Perchè non devi mettere il burro in frigo: ecco cosa accade

Sapevate che il burro non dovrebbe essere conservato in frigo? A svelare la questione è stato il giornale Huffington Post Americano dopo aver condotto alcune indagini comparative. La conclusione degli esperti è stata che il burro non ha assolutamente bisogno di essere refrigerato. Il burro, andrebbe quindi semplicemente conservato a temperatura ambiente entro e non oltre i 21°C. A queste temperature il burro può durare una settimana e se salato anche due. Il burro conservato in frigo è fastidioso anche da usare perché ogni volta che lo si deve usare lo di deve uscire per farlo sciogliere per poi rimetterlo in frigo per farlo di nuovo solidificare. Cosa succede al burro ogni volta che si scioglie e poi torna a refrigerarsi? Perde le sue proprietà salutari? Perché non si dovrebbe mettere il burro in frigo? All’interno di questo articolo risponderemo a queste e ad altre domande.

Il burro in frigo perde le sue qualità salutari?

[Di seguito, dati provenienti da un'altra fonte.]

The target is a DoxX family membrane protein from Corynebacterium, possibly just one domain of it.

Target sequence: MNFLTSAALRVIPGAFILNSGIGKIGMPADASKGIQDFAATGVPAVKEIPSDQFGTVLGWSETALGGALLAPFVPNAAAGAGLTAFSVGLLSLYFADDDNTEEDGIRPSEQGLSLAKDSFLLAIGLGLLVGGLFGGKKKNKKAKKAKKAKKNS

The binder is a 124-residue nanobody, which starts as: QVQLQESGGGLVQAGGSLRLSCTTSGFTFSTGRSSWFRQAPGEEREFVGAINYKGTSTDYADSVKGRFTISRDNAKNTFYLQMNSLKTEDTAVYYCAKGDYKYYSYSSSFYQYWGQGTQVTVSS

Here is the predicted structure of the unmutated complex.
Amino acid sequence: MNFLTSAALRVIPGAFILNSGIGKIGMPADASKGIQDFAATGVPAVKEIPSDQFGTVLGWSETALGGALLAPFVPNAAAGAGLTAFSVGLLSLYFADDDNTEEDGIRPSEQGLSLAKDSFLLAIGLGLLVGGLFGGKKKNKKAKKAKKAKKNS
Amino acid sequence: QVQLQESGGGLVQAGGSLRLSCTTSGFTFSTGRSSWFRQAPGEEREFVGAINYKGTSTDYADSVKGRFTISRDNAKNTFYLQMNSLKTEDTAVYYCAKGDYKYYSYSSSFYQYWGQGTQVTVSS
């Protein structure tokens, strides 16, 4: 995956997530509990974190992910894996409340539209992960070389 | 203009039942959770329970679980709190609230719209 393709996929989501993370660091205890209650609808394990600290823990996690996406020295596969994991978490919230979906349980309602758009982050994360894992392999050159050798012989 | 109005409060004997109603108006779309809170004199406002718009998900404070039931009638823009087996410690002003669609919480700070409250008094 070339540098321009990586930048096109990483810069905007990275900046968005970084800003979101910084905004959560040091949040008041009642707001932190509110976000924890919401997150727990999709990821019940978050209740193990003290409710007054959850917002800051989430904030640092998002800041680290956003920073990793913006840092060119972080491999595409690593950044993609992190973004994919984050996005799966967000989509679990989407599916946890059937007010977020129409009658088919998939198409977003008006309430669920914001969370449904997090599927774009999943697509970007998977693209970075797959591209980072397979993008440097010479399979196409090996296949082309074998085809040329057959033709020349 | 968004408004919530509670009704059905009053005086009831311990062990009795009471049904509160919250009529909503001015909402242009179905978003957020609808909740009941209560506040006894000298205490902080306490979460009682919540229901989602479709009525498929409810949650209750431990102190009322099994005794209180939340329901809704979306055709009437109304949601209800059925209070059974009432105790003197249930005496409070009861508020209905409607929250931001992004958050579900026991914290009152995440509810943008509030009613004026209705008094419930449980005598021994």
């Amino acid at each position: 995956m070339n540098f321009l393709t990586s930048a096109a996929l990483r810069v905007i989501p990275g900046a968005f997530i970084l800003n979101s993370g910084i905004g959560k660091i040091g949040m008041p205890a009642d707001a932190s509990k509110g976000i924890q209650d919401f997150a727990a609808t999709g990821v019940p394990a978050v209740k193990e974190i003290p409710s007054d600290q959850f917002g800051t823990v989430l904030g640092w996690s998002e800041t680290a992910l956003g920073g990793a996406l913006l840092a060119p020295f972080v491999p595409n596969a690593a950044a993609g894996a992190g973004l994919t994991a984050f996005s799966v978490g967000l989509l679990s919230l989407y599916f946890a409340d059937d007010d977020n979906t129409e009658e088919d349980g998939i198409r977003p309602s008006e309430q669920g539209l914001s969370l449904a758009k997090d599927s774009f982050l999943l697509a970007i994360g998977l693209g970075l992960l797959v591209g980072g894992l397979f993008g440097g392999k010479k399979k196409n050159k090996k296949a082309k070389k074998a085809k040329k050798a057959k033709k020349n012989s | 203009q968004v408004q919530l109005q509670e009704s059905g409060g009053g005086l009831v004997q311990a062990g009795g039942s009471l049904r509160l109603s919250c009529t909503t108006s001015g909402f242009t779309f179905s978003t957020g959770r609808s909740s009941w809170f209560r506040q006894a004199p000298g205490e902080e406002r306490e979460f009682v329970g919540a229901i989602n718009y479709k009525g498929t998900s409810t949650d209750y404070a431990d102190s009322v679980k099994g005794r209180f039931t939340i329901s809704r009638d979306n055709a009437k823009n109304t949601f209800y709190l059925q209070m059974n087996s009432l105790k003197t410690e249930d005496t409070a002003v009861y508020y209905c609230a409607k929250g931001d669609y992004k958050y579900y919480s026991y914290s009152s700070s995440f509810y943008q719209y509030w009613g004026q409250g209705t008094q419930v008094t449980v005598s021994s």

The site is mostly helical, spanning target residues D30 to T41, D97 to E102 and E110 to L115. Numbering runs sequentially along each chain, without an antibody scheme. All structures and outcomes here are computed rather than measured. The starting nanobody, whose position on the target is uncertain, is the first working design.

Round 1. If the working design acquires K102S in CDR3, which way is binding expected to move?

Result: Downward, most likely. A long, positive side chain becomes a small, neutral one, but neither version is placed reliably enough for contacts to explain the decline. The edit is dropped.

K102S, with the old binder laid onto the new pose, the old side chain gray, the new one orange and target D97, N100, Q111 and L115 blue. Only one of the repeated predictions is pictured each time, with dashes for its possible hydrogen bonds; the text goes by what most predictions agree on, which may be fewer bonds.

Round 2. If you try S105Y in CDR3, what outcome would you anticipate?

Non esistono ricerche scientifiche che sappiano dire con certezza se il burro messo in frigorifero perda o meno le sue qualità salutari. Gli scienziati ritengono che scongelare e ricongelare gli alimenti sia una pratica pericolosa e quindi sconsigliata sia per la nostra alimentazione che per la nostra salute. In generale gli alimenti congelati vanno consumati massimo entro 24 ore dallo scongelamento e previa cottura, per distruggere la carica microbica. Quando si ricongela un cibo si perdono alcuni preziosi valori nutrizionali e il sapore diviene molto meno intenso. Tuttavia determinati siti, che però non hanno alcun valore scientifico, ritengono che il burro in frigo a forza di essere tolto e rimesso in frigo perda il suo vero sapore. Ma perde anche le sue qualità salutari?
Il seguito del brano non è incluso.